BEGIN PROVIDED RECORDS

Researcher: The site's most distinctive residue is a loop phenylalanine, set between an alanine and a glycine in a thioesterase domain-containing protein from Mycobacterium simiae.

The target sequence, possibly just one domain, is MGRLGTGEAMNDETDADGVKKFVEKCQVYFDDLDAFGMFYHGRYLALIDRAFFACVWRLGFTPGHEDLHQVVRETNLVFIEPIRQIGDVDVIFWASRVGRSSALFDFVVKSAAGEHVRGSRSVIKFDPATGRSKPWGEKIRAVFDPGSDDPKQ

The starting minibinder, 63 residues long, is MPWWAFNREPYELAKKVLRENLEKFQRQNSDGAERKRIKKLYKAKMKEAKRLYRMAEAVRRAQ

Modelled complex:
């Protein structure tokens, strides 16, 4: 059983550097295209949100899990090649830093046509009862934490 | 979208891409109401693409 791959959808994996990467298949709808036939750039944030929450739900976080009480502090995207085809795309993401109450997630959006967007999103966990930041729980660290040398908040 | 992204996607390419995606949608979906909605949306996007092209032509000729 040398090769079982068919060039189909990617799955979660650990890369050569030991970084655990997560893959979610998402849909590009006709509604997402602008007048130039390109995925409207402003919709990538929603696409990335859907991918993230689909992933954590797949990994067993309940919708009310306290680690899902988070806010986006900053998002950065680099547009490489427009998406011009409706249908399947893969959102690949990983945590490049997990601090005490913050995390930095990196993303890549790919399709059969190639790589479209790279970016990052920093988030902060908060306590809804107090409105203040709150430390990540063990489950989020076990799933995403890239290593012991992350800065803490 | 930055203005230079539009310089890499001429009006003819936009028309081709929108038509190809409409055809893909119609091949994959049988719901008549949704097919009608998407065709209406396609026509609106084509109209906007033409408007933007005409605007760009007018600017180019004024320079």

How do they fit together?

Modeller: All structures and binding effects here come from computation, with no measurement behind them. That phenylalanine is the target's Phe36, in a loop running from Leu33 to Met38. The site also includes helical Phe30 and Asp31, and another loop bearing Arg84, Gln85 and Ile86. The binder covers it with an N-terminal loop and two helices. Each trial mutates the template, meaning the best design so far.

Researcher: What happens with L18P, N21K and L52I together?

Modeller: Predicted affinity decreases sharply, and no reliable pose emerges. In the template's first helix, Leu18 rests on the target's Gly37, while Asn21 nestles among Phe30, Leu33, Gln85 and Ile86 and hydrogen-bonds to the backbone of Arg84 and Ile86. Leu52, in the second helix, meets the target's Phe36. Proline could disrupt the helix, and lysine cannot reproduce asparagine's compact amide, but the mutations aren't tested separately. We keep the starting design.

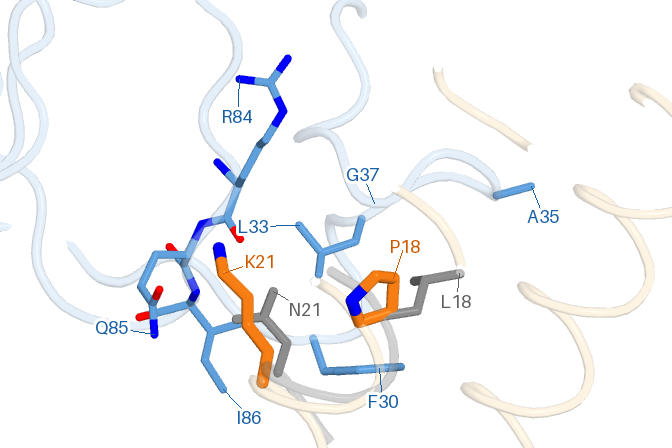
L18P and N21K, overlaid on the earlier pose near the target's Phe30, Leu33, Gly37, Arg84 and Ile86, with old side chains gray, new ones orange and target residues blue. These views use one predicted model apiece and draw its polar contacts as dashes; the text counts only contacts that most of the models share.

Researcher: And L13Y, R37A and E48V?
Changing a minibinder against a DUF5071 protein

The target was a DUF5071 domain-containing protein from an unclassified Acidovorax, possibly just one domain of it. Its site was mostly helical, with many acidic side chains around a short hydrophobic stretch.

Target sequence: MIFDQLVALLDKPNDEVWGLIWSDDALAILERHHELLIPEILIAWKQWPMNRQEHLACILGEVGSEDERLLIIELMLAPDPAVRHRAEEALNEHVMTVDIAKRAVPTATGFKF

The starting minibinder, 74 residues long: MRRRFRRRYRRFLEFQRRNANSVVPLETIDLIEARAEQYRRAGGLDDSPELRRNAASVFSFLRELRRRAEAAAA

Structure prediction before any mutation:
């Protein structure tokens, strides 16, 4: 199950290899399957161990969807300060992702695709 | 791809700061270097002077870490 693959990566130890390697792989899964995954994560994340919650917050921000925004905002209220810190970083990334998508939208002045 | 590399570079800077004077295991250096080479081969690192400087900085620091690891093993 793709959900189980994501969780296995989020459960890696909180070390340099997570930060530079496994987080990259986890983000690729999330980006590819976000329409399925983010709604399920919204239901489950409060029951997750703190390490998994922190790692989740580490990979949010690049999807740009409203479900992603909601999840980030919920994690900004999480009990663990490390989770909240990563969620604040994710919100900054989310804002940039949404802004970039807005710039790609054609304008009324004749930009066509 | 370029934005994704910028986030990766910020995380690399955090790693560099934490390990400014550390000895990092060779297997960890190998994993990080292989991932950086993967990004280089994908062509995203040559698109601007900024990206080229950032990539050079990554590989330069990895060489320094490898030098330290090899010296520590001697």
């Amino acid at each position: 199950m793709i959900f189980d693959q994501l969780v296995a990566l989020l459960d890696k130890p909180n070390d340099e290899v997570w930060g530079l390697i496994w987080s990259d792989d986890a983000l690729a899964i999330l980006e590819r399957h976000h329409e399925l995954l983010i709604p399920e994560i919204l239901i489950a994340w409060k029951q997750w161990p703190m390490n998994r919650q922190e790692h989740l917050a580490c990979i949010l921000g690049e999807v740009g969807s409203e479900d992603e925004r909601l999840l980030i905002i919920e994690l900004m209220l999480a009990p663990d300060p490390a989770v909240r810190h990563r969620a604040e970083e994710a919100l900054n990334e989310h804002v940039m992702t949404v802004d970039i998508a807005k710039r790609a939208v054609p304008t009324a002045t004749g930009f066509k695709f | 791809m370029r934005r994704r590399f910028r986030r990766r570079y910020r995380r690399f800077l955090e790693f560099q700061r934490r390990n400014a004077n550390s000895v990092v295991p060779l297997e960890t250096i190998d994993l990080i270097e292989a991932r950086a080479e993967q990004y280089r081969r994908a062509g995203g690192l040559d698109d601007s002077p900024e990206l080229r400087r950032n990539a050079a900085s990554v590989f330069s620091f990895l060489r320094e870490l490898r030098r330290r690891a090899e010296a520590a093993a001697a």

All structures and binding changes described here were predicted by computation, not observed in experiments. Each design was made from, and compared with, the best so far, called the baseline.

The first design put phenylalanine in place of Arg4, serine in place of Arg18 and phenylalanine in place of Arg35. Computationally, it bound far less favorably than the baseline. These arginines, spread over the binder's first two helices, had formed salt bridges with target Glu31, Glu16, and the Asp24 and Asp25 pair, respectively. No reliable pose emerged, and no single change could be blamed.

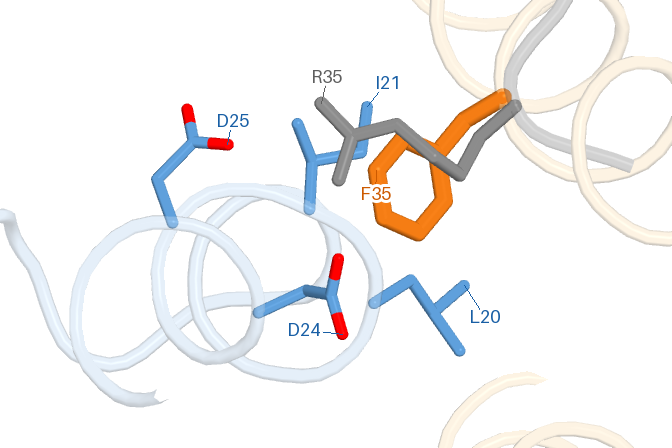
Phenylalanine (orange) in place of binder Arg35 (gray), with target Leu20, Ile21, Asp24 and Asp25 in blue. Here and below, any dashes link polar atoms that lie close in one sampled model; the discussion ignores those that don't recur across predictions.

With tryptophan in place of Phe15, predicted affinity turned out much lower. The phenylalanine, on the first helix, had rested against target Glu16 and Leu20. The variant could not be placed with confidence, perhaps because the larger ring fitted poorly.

END PROVIDED RECORDS

ABOUT THIS TASK — Out of the lines in the listing, count the ones with the word "together", then give only the number.

ANSWER SPACE — 2